(Information)

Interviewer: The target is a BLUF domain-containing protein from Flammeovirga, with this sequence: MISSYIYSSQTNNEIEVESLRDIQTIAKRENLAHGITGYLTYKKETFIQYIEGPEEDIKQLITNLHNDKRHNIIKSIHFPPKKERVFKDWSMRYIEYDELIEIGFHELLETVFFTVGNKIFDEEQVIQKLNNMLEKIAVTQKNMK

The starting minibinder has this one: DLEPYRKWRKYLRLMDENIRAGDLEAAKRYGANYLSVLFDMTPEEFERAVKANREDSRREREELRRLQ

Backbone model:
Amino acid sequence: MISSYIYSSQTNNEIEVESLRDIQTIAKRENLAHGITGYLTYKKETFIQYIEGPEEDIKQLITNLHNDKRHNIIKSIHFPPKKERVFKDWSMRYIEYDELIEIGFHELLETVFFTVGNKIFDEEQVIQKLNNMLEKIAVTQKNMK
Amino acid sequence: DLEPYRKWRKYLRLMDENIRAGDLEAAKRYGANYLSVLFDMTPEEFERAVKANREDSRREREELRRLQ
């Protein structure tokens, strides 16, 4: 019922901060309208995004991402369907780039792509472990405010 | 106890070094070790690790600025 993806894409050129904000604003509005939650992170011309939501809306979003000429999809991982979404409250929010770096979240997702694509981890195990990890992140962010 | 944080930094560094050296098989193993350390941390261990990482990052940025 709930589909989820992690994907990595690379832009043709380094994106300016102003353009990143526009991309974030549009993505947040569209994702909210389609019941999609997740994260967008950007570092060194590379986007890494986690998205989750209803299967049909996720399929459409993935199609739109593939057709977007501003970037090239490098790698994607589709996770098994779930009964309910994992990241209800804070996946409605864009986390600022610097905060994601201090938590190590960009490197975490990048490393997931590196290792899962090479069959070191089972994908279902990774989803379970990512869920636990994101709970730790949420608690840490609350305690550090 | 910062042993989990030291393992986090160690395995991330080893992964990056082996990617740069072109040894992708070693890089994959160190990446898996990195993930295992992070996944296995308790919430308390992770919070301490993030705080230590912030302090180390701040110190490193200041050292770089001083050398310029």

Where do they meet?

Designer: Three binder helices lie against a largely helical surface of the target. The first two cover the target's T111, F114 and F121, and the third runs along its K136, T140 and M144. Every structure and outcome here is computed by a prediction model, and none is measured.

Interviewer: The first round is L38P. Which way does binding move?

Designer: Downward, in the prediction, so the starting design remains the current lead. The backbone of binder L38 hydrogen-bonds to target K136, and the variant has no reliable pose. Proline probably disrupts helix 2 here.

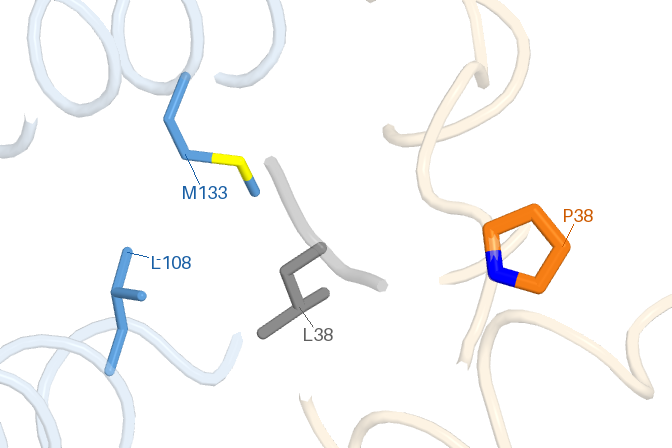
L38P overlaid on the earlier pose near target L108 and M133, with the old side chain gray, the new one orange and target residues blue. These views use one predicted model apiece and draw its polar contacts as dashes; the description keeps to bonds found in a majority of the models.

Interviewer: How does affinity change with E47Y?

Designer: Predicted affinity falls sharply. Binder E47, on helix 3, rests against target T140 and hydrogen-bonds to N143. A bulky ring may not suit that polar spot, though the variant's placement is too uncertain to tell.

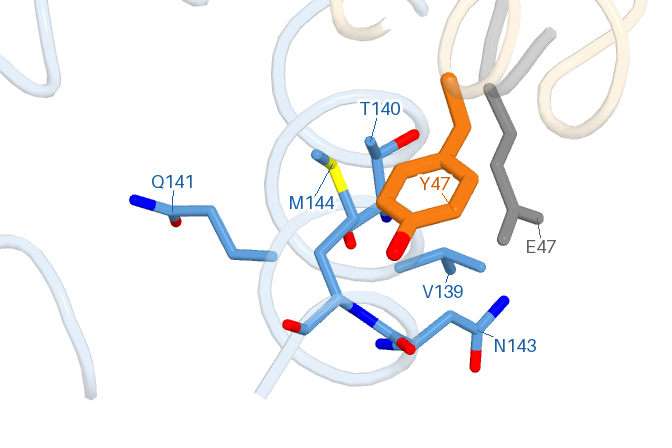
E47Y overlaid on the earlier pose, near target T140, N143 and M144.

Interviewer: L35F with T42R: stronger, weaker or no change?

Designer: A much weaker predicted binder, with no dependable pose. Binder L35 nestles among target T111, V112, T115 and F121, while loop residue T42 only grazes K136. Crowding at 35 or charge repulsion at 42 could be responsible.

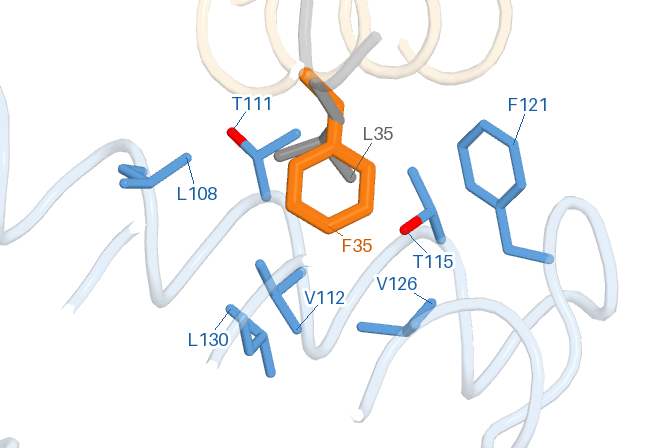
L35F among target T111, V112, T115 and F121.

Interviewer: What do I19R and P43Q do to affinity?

(End Information)

• _Task description_
For each entry, copy the text exactly and leave out any image it carries.

• _Solution_
Interviewer: The target is a BLUF domain-containing protein from Flammeovirga, with this sequence: MISSYIYSSQTNNEIEVESLRDIQTIAKRENLAHGITGYLTYKKETFIQYIEGPEEDIKQLITNLHNDKRHNIIKSIHFPPKKERVFKDWSMRYIEYDELIEIGFHELLETVFFTVGNKIFDEEQVIQKLNNMLEKIAVTQKNMK

The starting minibinder has this one: DLEPYRKWRKYLRLMDENIRAGDLEAAKRYGANYLSVLFDMTPEEFERAVKANREDSRREREELRRLQ

Backbone model:
Amino acid sequence: MISSYIYSSQTNNEIEVESLRDIQTIAKRENLAHGITGYLTYKKETFIQYIEGPEEDIKQLITNLHNDKRHNIIKSIHFPPKKERVFKDWSMRYIEYDELIEIGFHELLETVFFTVGNKIFDEEQVIQKLNNMLEKIAVTQKNMK
Amino acid sequence: DLEPYRKWRKYLRLMDENIRAGDLEAAKRYGANYLSVLFDMTPEEFERAVKANREDSRREREELRRLQ
């Protein structure tokens, strides 16, 4: 019922901060309208995004991402369907780039792509472990405010 | 106890070094070790690790600025 993806894409050129904000604003509005939650992170011309939501809306979003000429999809991982979404409250929010770096979240997702694509981890195990990890992140962010 | 944080930094560094050296098989193993350390941390261990990482990052940025 709930589909989820992690994907990595690379832009043709380094994106300016102003353009990143526009991309974030549009993505947040569209994702909210389609019941999609997740994260967008950007570092060194590379986007890494986690998205989750209803299967049909996720399929459409993935199609739109593939057709977007501003970037090239490098790698994607589709996770098994779930009964309910994992990241209800804070996946409605864009986390600022610097905060994601201090938590190590960009490197975490990048490393997931590196290792899962090479069959070191089972994908279902990774989803379970990512869920636990994101709970730790949420608690840490609350305690550090 | 910062042993989990030291393992986090160690395995991330080893992964990056082996990617740069072109040894992708070693890089994959160190990446898996990195993930295992992070996944296995308790919430308390992770919070301490993030705080230590912030302090180390701040110190490193200041050292770089001083050398310029």

Where do they meet?

Designer: Three binder helices lie against a largely helical surface of the target. The first two cover the target's T111, F114 and F121, and the third runs along its K136, T140 and M144. Every structure and outcome here is computed by a prediction model, and none is measured.

Interviewer: The first round is L38P. Which way does binding move?

Designer: Downward, in the prediction, so the starting design remains the current lead. The backbone of binder L38 hydrogen-bonds to target K136, and the variant has no reliable pose. Proline probably disrupts helix 2 here.

L38P overlaid on the earlier pose near target L108 and M133, with the old side chain gray, the new one orange and target residues blue. These views use one predicted model apiece and draw its polar contacts as dashes; the description keeps to bonds found in a majority of the models.

Interviewer: How does affinity change with E47Y?

Designer: Predicted affinity falls sharply. Binder E47, on helix 3, rests against target T140 and hydrogen-bonds to N143. A bulky ring may not suit that polar spot, though the variant's placement is too uncertain to tell.

E47Y overlaid on the earlier pose, near target T140, N143 and M144.

Interviewer: L35F with T42R: stronger, weaker or no change?

Designer: A much weaker predicted binder, with no dependable pose. Binder L35 nestles among target T111, V112, T115 and F121, while loop residue T42 only grazes K136. Crowding at 35 or charge repulsion at 42 could be responsible.

L35F among target T111, V112, T115 and F121.

Interviewer: What do I19R and P43Q do to affinity?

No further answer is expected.